**** Records shown
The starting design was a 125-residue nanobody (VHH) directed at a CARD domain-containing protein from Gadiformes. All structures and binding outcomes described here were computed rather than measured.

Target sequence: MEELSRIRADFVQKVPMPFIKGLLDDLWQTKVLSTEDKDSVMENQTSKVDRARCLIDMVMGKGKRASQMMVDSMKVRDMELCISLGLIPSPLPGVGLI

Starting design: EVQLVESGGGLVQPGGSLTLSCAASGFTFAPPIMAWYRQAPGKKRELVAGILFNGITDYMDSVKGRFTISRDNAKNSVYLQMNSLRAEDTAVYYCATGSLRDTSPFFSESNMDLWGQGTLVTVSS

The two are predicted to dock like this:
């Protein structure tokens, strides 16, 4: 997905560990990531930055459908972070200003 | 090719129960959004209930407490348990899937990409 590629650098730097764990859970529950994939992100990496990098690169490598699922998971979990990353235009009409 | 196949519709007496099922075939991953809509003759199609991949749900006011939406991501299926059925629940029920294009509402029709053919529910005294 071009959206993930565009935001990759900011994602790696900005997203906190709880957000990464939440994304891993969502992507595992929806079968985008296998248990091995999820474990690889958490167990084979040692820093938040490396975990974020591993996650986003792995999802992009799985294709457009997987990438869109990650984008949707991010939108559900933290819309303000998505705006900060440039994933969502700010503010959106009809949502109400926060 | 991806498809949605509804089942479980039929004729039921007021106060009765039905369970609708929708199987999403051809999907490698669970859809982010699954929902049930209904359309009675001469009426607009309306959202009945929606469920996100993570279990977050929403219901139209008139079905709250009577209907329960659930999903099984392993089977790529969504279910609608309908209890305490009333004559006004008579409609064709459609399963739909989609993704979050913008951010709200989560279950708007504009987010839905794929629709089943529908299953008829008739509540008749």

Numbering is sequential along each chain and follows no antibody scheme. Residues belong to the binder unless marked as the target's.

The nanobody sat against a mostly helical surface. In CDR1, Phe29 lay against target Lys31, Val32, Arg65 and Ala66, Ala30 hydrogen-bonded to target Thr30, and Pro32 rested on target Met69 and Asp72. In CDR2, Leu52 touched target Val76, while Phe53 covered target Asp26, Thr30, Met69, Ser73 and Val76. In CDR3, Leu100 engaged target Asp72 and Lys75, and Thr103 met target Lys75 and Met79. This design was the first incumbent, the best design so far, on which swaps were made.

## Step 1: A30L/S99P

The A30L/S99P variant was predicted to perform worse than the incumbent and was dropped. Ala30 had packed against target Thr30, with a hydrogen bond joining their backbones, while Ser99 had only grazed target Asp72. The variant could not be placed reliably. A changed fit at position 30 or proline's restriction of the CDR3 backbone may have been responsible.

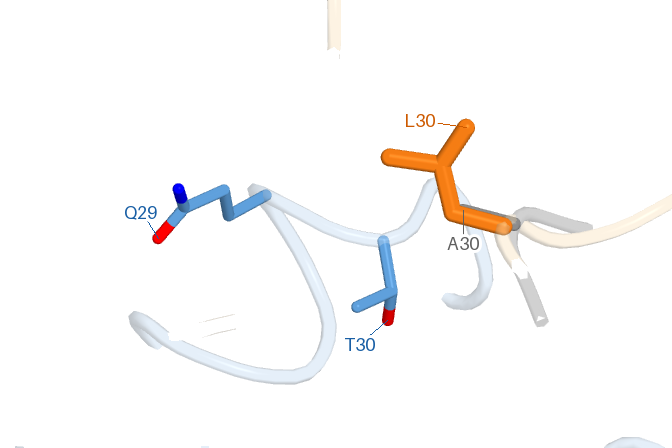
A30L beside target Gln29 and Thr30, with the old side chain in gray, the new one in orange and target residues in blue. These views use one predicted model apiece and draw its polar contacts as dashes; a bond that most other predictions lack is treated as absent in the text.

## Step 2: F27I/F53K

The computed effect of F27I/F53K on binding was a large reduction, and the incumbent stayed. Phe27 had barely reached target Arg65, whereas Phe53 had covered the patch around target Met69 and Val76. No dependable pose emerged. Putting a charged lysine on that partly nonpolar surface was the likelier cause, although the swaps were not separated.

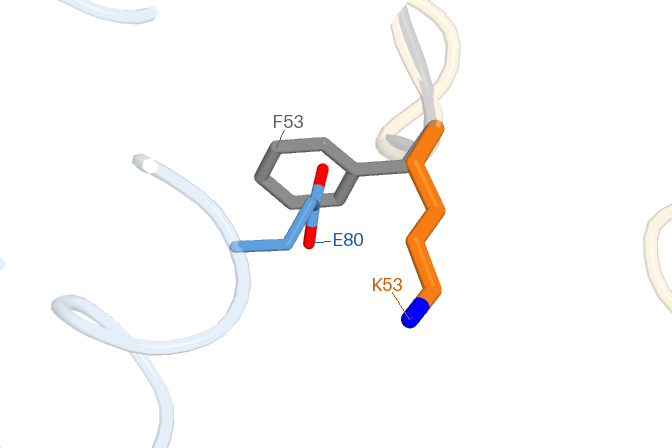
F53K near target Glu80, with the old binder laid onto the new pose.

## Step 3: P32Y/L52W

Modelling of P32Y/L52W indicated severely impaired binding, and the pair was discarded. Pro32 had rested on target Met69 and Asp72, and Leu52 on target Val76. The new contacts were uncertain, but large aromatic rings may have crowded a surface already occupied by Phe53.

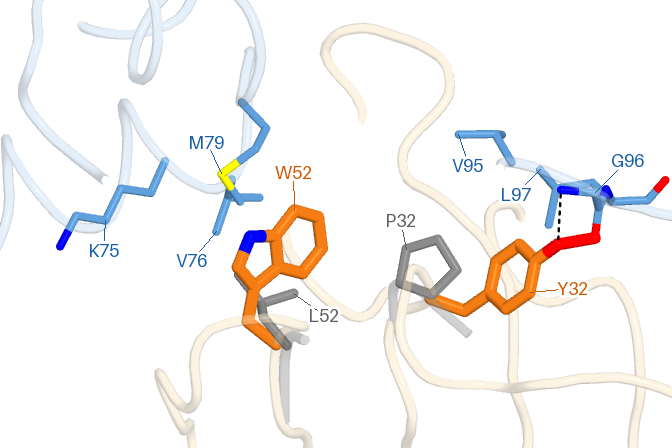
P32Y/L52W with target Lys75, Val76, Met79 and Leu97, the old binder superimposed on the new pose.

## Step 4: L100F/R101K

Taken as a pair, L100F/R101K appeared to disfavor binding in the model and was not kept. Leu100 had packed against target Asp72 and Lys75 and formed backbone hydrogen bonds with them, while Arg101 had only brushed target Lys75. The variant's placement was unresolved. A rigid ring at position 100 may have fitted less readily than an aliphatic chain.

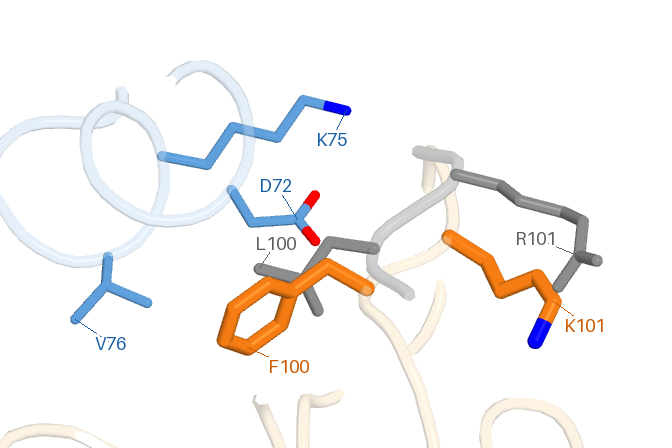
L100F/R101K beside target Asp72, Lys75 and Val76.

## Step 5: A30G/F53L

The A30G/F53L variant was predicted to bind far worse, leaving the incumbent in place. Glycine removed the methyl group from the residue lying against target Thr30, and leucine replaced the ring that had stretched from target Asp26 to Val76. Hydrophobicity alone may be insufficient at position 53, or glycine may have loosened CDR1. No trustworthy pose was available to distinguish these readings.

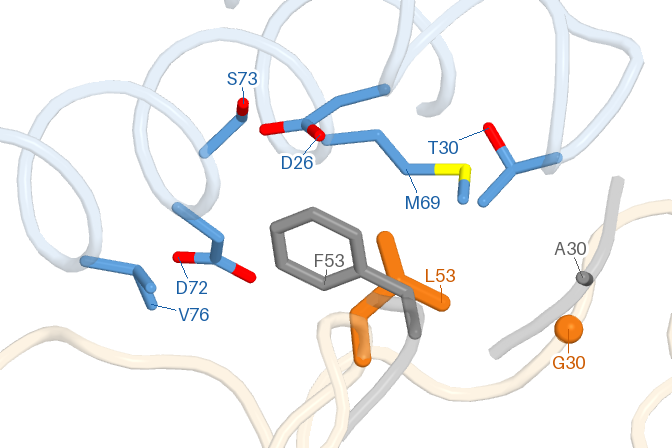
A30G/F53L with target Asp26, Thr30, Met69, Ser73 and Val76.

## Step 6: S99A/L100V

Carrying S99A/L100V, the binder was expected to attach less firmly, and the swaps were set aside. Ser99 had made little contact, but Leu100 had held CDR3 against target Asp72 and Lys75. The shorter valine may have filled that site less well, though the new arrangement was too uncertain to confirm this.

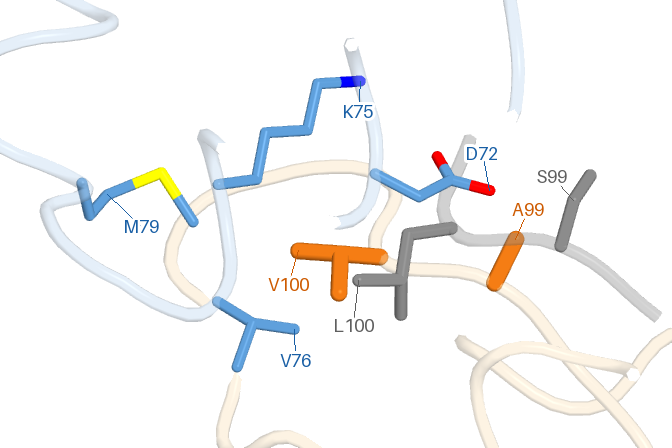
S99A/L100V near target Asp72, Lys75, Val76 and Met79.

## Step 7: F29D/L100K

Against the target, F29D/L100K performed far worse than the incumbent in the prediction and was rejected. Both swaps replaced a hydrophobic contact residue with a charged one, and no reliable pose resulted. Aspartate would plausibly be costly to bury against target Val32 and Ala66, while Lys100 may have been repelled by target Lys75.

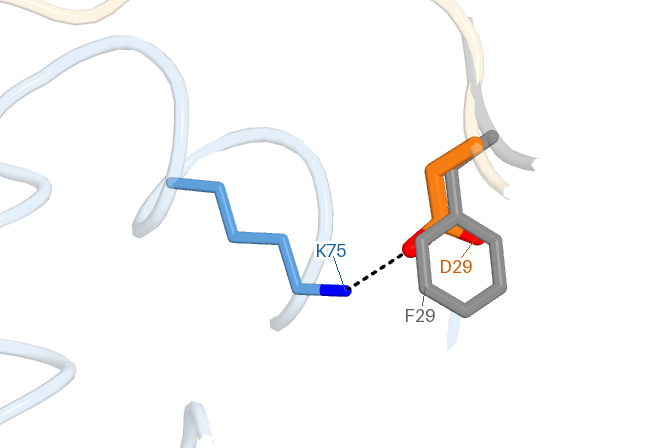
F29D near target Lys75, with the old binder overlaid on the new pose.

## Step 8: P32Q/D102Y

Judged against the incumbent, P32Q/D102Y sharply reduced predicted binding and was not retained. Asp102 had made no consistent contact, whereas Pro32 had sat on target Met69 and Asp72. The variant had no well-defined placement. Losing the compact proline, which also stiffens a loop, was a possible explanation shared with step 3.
********
Repeat each entry above exactly, passing over any images.

The starting design was a 125-residue nanobody (VHH) directed at a CARD domain-containing protein from Gadiformes. All structures and binding outcomes described here were computed rather than measured.

Target sequence: MEELSRIRADFVQKVPMPFIKGLLDDLWQTKVLSTEDKDSVMENQTSKVDRARCLIDMVMGKGKRASQMMVDSMKVRDMELCISLGLIPSPLPGVGLI

Starting design: EVQLVESGGGLVQPGGSLTLSCAASGFTFAPPIMAWYRQAPGKKRELVAGILFNGITDYMDSVKGRFTISRDNAKNSVYLQMNSLRAEDTAVYYCATGSLRDTSPFFSESNMDLWGQGTLVTVSS

The two are predicted to dock like this:
């Protein structure tokens, strides 16, 4: 997905560990990531930055459908972070200003 | 090719129960959004209930407490348990899937990409 590629650098730097764990859970529950994939992100990496990098690169490598699922998971979990990353235009009409 | 196949519709007496099922075939991953809509003759199609991949749900006011939406991501299926059925629940029920294009509402029709053919529910005294 071009959206993930565009935001990759900011994602790696900005997203906190709880957000990464939440994304891993969502992507595992929806079968985008296998248990091995999820474990690889958490167990084979040692820093938040490396975990974020591993996650986003792995999802992009799985294709457009997987990438869109990650984008949707991010939108559900933290819309303000998505705006900060440039994933969502700010503010959106009809949502109400926060 | 991806498809949605509804089942479980039929004729039921007021106060009765039905369970609708929708199987999403051809999907490698669970859809982010699954929902049930209904359309009675001469009426607009309306959202009945929606469920996100993570279990977050929403219901139209008139079905709250009577209907329960659930999903099984392993089977790529969504279910609608309908209890305490009333004559006004008579409609064709459609399963739909989609993704979050913008951010709200989560279950708007504009987010839905794929629709089943529908299953008829008739509540008749």

Numbering is sequential along each chain and follows no antibody scheme. Residues belong to the binder unless marked as the target's.

The nanobody sat against a mostly helical surface. In CDR1, Phe29 lay against target Lys31, Val32, Arg65 and Ala66, Ala30 hydrogen-bonded to target Thr30, and Pro32 rested on target Met69 and Asp72. In CDR2, Leu52 touched target Val76, while Phe53 covered target Asp26, Thr30, Met69, Ser73 and Val76. In CDR3, Leu100 engaged target Asp72 and Lys75, and Thr103 met target Lys75 and Met79. This design was the first incumbent, the best design so far, on which swaps were made.

## Step 1: A30L/S99P

The A30L/S99P variant was predicted to perform worse than the incumbent and was dropped. Ala30 had packed against target Thr30, with a hydrogen bond joining their backbones, while Ser99 had only grazed target Asp72. The variant could not be placed reliably. A changed fit at position 30 or proline's restriction of the CDR3 backbone may have been responsible.

A30L beside target Gln29 and Thr30, with the old side chain in gray, the new one in orange and target residues in blue. These views use one predicted model apiece and draw its polar contacts as dashes; a bond that most other predictions lack is treated as absent in the text.

## Step 2: F27I/F53K

The computed effect of F27I/F53K on binding was a large reduction, and the incumbent stayed. Phe27 had barely reached target Arg65, whereas Phe53 had covered the patch around target Met69 and Val76. No dependable pose emerged. Putting a charged lysine on that partly nonpolar surface was the likelier cause, although the swaps were not separated.

F53K near target Glu80, with the old binder laid onto the new pose.

## Step 3: P32Y/L52W

Modelling of P32Y/L52W indicated severely impaired binding, and the pair was discarded. Pro32 had rested on target Met69 and Asp72, and Leu52 on target Val76. The new contacts were uncertain, but large aromatic rings may have crowded a surface already occupied by Phe53.

P32Y/L52W with target Lys75, Val76, Met79 and Leu97, the old binder superimposed on the new pose.

## Step 4: L100F/R101K

Taken as a pair, L100F/R101K appeared to disfavor binding in the model and was not kept. Leu100 had packed against target Asp72 and Lys75 and formed backbone hydrogen bonds with them, while Arg101 had only brushed target Lys75. The variant's placement was unresolved. A rigid ring at position 100 may have fitted less readily than an aliphatic chain.

L100F/R101K beside target Asp72, Lys75 and Val76.

## Step 5: A30G/F53L

The A30G/F53L variant was predicted to bind far worse, leaving the incumbent in place. Glycine removed the methyl group from the residue lying against target Thr30, and leucine replaced the ring that had stretched from target Asp26 to Val76. Hydrophobicity alone may be insufficient at position 53, or glycine may have loosened CDR1. No trustworthy pose was available to distinguish these readings.

A30G/F53L with target Asp26, Thr30, Met69, Ser73 and Val76.

## Step 6: S99A/L100V

Carrying S99A/L100V, the binder was expected to attach less firmly, and the swaps were set aside. Ser99 had made little contact, but Leu100 had held CDR3 against target Asp72 and Lys75. The shorter valine may have filled that site less well, though the new arrangement was too uncertain to confirm this.

S99A/L100V near target Asp72, Lys75, Val76 and Met79.

## Step 7: F29D/L100K

Against the target, F29D/L100K performed far worse than the incumbent in the prediction and was rejected. Both swaps replaced a hydrophobic contact residue with a charged one, and no reliable pose resulted. Aspartate would plausibly be costly to bury against target Val32 and Ala66, while Lys100 may have been repelled by target Lys75.

F29D near target Lys75, with the old binder overlaid on the new pose.

## Step 8: P32Q/D102Y

Judged against the incumbent, P32Q/D102Y sharply reduced predicted binding and was not retained. Asp102 had made no consistent contact, whereas Pro32 had sat on target Met69 and Asp72. The variant had no well-defined placement. Losing the compact proline, which also stiffens a loop, was a possible explanation shared with step 3.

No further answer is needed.